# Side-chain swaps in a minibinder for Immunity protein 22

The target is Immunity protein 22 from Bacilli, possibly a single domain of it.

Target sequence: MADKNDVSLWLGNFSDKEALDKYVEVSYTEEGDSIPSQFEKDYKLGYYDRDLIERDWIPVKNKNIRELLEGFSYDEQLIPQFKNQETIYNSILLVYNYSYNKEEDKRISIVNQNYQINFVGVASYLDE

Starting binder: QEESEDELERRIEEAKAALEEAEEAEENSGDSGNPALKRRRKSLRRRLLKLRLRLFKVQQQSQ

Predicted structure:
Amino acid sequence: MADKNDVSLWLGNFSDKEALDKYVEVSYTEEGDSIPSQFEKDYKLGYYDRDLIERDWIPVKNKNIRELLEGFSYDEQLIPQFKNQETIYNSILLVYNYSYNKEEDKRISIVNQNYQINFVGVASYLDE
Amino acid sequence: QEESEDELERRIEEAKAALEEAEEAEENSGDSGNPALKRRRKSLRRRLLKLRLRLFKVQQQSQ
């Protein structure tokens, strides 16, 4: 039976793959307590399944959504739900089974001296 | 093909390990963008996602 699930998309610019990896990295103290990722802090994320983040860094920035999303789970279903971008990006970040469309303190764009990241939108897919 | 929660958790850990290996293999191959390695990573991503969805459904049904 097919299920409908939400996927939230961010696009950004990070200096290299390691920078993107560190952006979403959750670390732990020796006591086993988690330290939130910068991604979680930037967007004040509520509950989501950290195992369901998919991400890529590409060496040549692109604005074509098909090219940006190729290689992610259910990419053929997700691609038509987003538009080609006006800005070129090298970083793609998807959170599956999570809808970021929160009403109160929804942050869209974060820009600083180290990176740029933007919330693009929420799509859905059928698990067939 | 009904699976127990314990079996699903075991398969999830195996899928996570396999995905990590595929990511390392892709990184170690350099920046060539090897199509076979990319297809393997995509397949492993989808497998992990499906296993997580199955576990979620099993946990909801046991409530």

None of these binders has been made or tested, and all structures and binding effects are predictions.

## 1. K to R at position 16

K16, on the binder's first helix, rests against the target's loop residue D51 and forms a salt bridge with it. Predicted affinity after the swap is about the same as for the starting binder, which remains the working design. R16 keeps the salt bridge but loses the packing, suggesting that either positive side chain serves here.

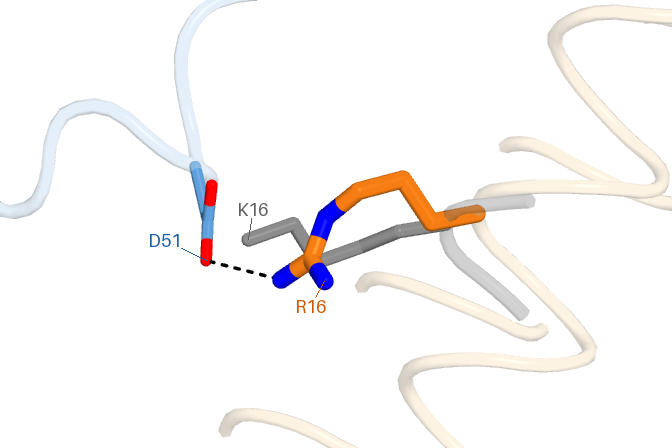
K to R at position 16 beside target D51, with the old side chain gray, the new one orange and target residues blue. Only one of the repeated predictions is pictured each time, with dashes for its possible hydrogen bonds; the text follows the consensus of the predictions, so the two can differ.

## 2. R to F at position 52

* * *

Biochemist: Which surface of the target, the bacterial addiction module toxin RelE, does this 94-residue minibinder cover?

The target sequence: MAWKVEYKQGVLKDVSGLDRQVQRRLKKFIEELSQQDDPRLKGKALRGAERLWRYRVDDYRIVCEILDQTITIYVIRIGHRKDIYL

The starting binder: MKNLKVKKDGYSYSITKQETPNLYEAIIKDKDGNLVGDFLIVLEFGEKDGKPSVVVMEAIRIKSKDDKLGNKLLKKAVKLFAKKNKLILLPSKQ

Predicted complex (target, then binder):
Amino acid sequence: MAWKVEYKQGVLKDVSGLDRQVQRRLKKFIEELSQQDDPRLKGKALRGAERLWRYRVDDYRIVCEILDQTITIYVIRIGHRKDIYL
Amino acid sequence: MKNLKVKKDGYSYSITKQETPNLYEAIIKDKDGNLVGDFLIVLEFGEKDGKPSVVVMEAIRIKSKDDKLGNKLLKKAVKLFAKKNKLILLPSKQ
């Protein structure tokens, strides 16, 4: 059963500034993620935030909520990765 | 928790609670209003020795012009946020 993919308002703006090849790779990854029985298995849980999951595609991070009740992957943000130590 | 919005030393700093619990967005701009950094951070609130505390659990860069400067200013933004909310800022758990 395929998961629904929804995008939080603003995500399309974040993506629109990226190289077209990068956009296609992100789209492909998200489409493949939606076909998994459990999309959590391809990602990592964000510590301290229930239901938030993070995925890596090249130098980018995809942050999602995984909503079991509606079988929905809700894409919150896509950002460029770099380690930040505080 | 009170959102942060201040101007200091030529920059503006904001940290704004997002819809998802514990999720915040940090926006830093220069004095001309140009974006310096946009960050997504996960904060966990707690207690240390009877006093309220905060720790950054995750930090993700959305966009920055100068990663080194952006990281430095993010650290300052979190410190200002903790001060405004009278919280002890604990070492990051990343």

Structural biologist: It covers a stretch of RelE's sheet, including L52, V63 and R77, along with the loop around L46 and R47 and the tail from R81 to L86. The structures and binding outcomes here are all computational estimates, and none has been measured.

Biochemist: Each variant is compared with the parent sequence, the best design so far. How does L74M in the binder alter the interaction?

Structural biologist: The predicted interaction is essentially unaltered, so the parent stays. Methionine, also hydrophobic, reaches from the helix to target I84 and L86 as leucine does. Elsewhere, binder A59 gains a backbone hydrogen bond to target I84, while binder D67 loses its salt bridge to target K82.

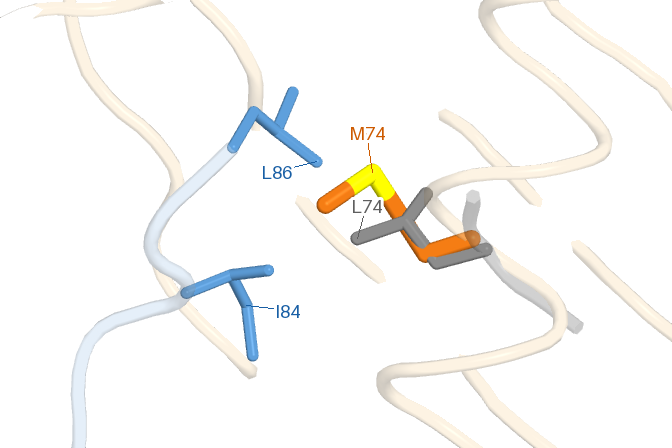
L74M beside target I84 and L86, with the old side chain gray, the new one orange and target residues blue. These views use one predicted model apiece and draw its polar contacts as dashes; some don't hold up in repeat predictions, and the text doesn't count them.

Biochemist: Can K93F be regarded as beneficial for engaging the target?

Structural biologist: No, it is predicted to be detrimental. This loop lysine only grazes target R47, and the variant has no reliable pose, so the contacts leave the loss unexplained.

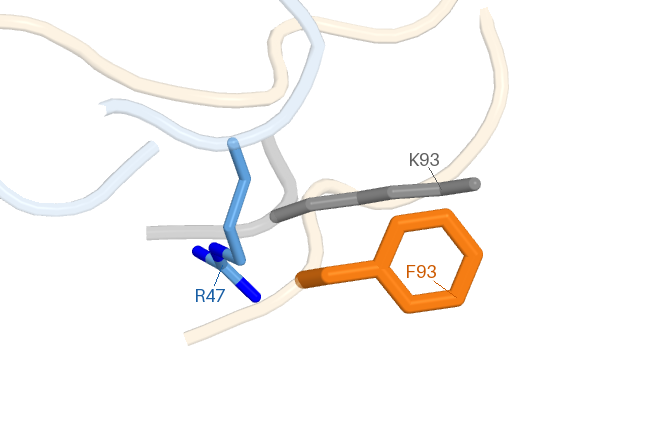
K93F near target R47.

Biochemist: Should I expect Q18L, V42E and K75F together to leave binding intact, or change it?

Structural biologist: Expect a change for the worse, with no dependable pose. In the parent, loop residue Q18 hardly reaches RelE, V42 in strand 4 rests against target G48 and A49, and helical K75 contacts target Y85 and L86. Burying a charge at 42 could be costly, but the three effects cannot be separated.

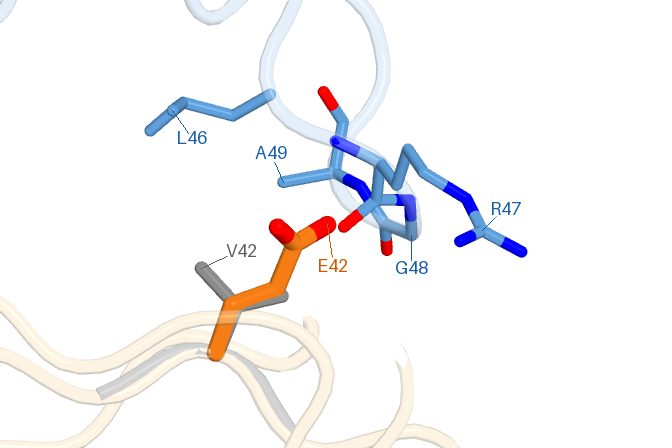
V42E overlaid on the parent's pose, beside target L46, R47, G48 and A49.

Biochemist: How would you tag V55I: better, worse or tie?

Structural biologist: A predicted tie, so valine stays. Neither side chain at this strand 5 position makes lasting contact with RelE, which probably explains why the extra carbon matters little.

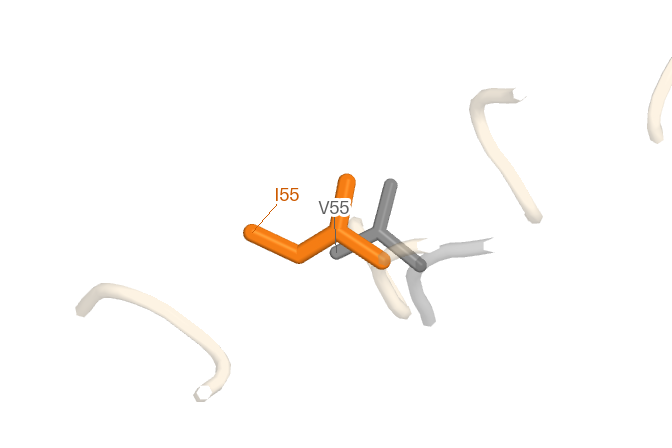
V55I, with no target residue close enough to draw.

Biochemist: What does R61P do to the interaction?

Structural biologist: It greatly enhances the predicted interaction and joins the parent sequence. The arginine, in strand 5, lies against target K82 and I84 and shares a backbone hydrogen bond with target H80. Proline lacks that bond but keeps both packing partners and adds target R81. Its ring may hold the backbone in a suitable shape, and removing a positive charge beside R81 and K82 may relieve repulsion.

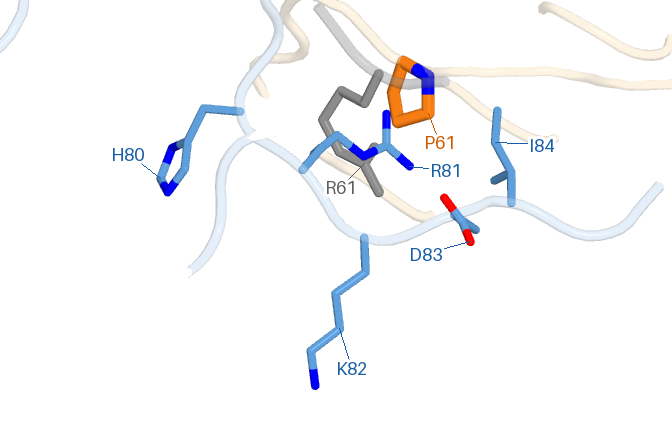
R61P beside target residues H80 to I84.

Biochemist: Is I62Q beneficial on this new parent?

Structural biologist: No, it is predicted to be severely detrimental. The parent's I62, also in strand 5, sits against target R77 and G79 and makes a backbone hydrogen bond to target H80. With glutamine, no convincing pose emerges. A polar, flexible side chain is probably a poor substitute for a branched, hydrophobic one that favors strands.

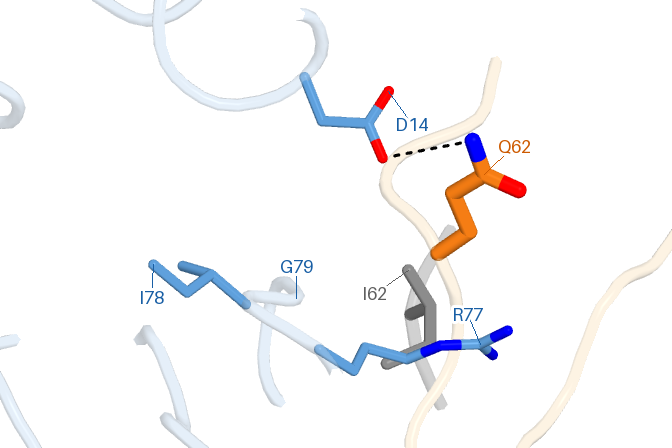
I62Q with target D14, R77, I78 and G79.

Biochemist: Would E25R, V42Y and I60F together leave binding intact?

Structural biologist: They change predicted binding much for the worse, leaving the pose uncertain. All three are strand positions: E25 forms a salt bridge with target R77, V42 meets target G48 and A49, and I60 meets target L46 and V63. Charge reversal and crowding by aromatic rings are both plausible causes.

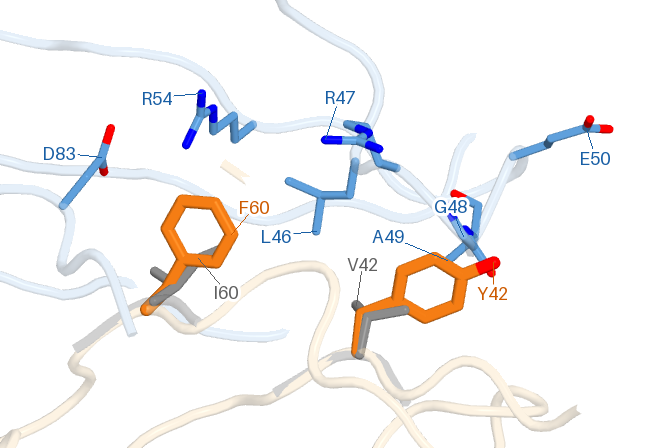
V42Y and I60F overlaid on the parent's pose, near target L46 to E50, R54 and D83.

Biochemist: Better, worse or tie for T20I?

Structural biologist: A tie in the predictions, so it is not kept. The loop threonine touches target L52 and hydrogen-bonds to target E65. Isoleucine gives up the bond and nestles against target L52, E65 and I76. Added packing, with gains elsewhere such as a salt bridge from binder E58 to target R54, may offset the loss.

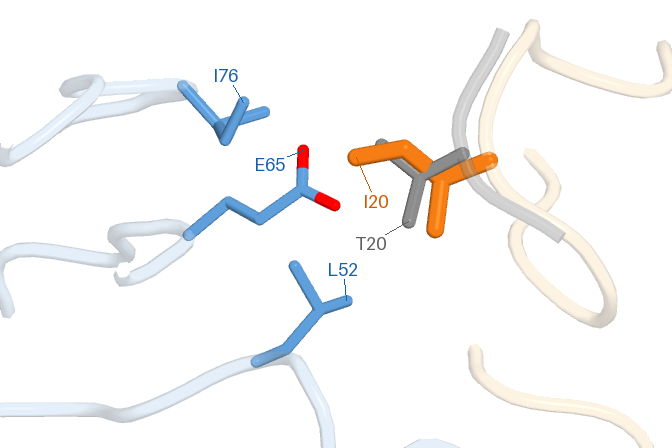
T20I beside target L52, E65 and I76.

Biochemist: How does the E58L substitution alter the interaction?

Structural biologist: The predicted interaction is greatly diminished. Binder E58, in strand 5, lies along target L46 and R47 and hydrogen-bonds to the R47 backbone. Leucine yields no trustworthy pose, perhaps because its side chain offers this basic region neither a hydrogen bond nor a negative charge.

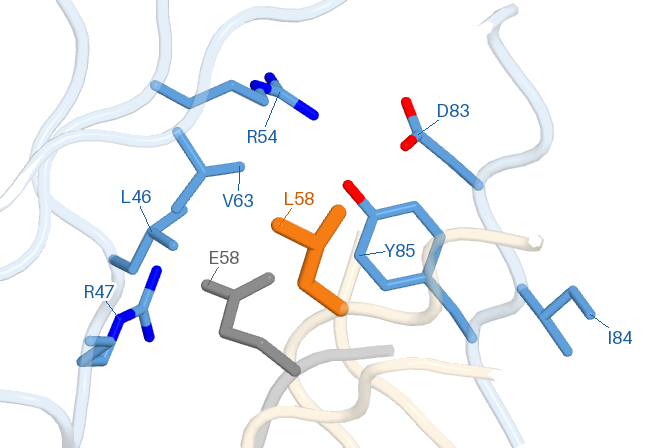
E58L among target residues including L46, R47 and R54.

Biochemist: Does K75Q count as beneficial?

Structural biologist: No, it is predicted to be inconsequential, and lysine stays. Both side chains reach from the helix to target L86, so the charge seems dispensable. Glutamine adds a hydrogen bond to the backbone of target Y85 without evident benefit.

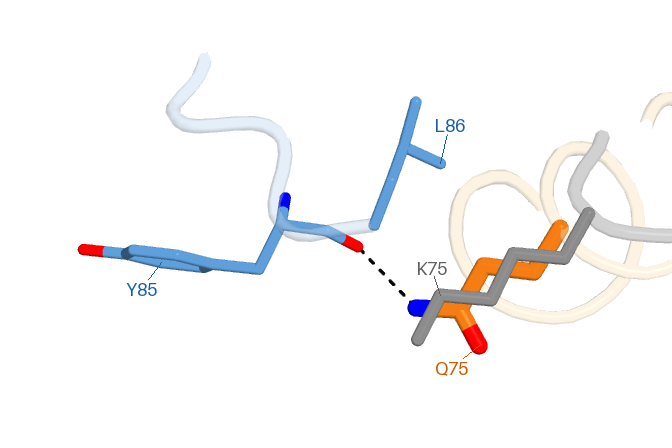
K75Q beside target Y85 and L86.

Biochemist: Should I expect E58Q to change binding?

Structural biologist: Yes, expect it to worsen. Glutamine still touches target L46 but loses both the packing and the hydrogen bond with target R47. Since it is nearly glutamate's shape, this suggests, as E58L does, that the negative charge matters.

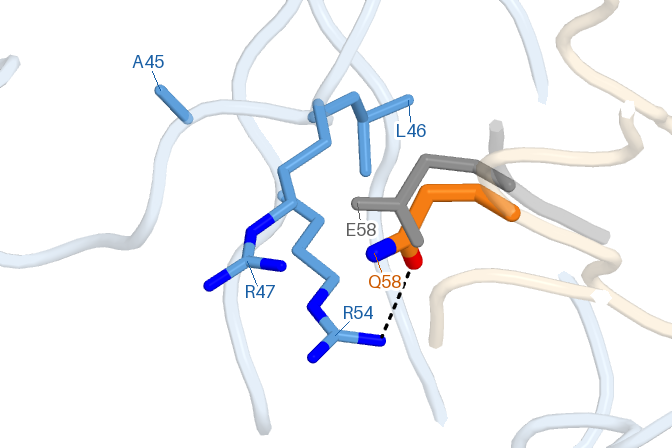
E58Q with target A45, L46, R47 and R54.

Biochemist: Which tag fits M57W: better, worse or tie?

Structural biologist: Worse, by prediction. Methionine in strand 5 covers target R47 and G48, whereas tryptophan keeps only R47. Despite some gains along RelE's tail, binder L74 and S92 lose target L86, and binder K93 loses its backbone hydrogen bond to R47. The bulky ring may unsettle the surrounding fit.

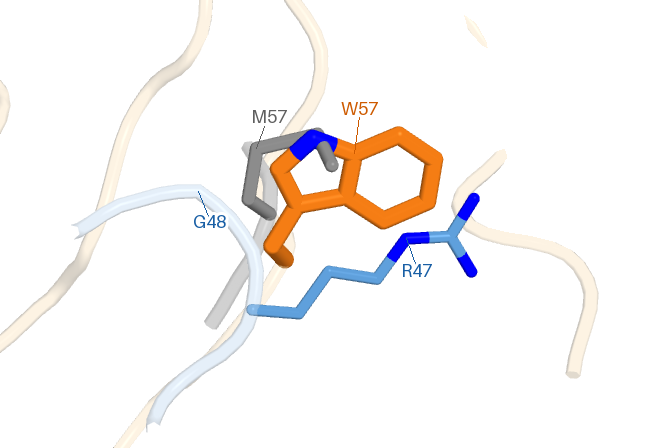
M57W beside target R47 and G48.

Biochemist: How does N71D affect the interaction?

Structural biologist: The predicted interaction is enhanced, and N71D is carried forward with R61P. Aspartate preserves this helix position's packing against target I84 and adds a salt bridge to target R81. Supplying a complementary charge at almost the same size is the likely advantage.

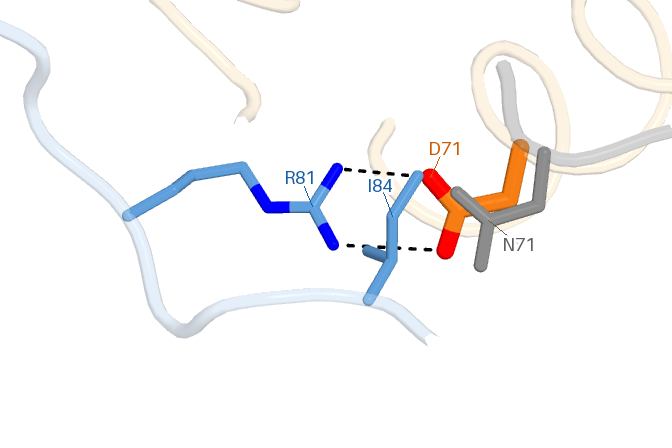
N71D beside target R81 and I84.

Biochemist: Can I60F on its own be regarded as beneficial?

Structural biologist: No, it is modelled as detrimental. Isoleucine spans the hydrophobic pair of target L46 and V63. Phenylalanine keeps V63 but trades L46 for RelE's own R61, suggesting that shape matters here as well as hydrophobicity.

* * *

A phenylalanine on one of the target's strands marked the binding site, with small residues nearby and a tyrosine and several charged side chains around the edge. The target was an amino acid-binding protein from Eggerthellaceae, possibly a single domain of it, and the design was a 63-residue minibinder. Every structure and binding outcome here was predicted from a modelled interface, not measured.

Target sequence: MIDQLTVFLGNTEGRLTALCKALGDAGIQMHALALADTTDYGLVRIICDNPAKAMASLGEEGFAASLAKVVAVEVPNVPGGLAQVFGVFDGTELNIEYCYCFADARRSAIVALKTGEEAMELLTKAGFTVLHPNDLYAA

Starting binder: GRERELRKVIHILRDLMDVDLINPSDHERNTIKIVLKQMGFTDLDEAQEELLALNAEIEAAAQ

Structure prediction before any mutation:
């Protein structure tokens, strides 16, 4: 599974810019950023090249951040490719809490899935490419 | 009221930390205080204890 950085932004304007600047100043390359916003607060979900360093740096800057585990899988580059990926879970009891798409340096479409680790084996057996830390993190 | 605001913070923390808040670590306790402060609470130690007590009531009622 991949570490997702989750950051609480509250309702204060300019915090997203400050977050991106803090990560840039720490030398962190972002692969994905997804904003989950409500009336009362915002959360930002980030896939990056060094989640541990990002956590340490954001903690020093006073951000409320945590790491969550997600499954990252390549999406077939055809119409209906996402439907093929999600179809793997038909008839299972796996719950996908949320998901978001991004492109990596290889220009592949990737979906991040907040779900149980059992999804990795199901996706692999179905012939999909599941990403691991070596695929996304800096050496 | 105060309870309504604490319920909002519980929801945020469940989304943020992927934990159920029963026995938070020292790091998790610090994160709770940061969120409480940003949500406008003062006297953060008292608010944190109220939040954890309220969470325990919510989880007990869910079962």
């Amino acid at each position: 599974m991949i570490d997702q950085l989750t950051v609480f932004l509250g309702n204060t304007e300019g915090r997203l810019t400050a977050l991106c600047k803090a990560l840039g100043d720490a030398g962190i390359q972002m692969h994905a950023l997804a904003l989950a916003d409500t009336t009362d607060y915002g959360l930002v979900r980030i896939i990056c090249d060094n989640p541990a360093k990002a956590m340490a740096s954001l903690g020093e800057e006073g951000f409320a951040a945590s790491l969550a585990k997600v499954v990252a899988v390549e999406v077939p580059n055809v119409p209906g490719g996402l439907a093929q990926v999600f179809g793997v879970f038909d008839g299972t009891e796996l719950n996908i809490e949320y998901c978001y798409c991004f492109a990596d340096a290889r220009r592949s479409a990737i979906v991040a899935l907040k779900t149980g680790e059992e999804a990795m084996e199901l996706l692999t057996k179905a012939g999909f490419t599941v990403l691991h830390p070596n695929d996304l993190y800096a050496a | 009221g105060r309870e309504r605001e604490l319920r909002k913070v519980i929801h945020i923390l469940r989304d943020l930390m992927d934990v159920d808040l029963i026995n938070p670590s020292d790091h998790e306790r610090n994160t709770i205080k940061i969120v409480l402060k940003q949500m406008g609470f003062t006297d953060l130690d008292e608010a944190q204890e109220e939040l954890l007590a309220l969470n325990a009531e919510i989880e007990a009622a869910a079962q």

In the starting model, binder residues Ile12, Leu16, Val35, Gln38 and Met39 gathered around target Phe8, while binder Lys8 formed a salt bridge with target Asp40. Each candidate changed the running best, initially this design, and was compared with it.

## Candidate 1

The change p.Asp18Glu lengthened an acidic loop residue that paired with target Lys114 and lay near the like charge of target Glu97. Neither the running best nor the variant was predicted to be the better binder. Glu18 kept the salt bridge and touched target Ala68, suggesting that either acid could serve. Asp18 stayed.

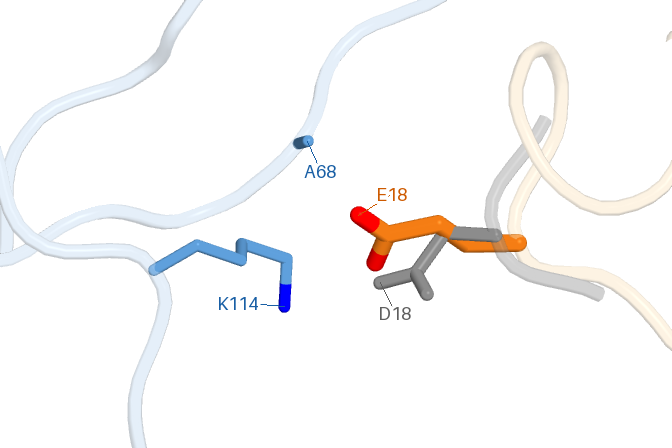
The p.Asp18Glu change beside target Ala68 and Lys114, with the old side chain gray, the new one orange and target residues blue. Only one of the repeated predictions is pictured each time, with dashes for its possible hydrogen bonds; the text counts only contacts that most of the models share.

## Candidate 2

## Task goal:
Your task is to transcribe, with no changes, only the lines of the listing above that lie between the line holding "Structural biologist: It covers" and the line holding "Biochemist: Each variant", inclusive.

## Problem solution:
Structural biologist: It covers a stretch of RelE's sheet, including L52, V63 and R77, along with the loop around L46 and R47 and the tail from R81 to L86. The structures and binding outcomes here are all computational estimates, and none has been measured.

Biochemist: Each variant is compared with the parent sequence, the best design so far. How does L74M in the binder alter the interaction?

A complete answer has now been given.